**Source data:**
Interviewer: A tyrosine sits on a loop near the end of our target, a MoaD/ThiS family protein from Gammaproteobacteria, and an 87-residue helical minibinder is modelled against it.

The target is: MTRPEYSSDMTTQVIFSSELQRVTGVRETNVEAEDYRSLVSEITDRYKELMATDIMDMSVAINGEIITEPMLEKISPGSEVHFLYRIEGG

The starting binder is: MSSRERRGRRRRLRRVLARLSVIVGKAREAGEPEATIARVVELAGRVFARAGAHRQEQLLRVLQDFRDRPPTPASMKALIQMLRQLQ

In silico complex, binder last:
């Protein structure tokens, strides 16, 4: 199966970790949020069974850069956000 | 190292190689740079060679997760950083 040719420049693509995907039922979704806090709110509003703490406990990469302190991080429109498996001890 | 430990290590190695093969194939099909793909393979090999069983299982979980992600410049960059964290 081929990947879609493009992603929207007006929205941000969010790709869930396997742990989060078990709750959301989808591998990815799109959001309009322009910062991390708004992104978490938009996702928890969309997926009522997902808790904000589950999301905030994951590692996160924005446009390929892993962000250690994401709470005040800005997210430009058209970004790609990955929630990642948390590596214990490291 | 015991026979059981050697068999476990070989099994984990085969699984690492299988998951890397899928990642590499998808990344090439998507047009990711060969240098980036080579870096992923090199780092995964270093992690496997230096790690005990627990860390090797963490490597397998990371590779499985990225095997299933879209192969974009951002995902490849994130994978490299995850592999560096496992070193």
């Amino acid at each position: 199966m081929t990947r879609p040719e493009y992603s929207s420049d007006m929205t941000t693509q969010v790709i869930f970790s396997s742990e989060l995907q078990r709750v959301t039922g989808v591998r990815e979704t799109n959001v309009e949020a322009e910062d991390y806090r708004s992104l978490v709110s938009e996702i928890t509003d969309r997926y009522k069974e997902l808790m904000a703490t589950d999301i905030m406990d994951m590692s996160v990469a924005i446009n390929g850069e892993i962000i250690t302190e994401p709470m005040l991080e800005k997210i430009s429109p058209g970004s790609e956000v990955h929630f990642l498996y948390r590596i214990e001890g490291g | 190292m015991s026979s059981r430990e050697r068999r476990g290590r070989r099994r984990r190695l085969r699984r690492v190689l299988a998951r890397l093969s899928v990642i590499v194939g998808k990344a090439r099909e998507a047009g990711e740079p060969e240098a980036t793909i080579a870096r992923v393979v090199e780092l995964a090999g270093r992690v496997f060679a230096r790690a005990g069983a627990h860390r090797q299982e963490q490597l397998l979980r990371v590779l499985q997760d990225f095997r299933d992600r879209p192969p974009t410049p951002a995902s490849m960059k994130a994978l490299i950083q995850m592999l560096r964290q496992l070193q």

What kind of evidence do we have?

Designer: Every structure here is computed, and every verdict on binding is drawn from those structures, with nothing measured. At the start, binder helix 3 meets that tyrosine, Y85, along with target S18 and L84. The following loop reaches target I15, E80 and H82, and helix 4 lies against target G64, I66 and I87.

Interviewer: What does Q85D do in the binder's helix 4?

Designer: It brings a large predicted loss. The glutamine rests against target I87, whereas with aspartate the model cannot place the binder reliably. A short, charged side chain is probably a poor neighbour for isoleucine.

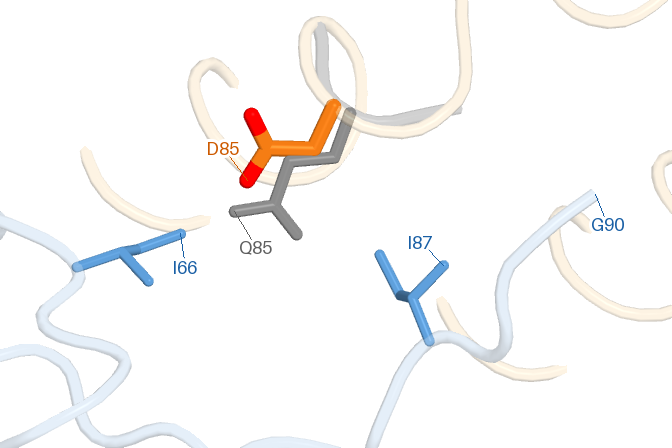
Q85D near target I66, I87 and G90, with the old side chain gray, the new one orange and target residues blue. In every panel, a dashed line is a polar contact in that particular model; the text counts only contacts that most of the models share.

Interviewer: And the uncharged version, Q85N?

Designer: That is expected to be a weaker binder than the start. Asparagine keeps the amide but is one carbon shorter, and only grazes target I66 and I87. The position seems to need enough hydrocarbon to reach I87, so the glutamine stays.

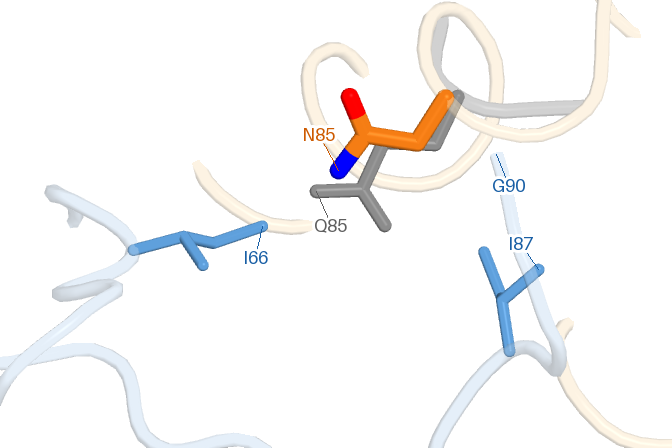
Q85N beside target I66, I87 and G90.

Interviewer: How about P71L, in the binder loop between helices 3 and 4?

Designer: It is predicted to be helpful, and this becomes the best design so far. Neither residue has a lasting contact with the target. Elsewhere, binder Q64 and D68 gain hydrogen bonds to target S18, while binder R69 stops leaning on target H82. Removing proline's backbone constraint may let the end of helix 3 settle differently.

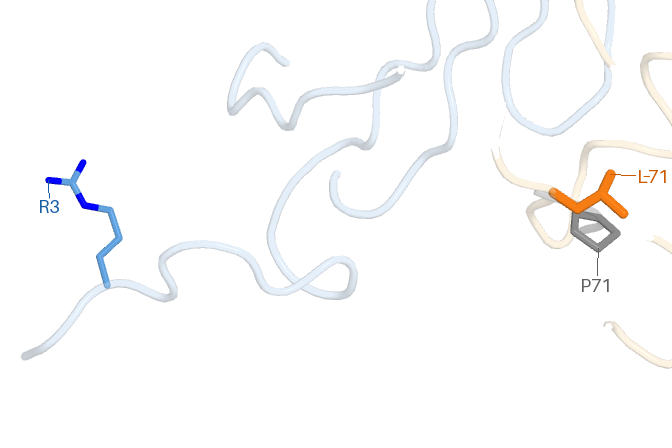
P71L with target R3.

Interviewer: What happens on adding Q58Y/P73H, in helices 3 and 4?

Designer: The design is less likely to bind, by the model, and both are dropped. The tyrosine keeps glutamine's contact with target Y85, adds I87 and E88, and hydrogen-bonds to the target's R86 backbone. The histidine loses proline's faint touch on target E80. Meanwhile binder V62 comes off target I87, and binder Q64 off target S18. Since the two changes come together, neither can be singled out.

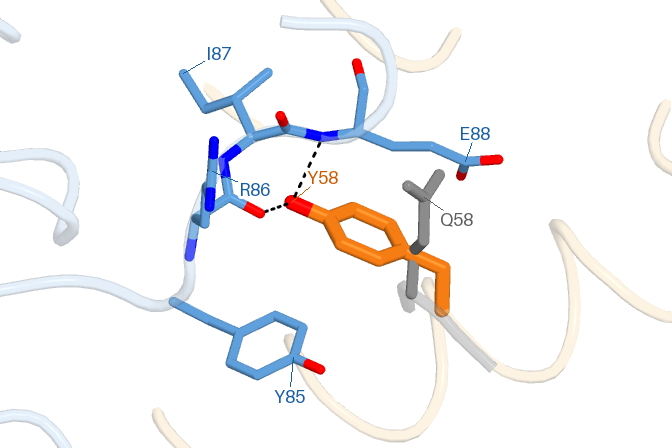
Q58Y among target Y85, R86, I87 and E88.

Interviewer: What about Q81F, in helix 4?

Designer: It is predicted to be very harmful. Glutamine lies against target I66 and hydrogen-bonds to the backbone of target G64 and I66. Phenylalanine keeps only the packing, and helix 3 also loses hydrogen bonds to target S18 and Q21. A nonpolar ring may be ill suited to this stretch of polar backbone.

**Task objective:**
What lines of the material above include "about"? Copy each one.

**Solution to this exercise:**
Interviewer: How about P71L, in the binder loop between helices 3 and 4?
Interviewer: What about Q81F, in helix 4?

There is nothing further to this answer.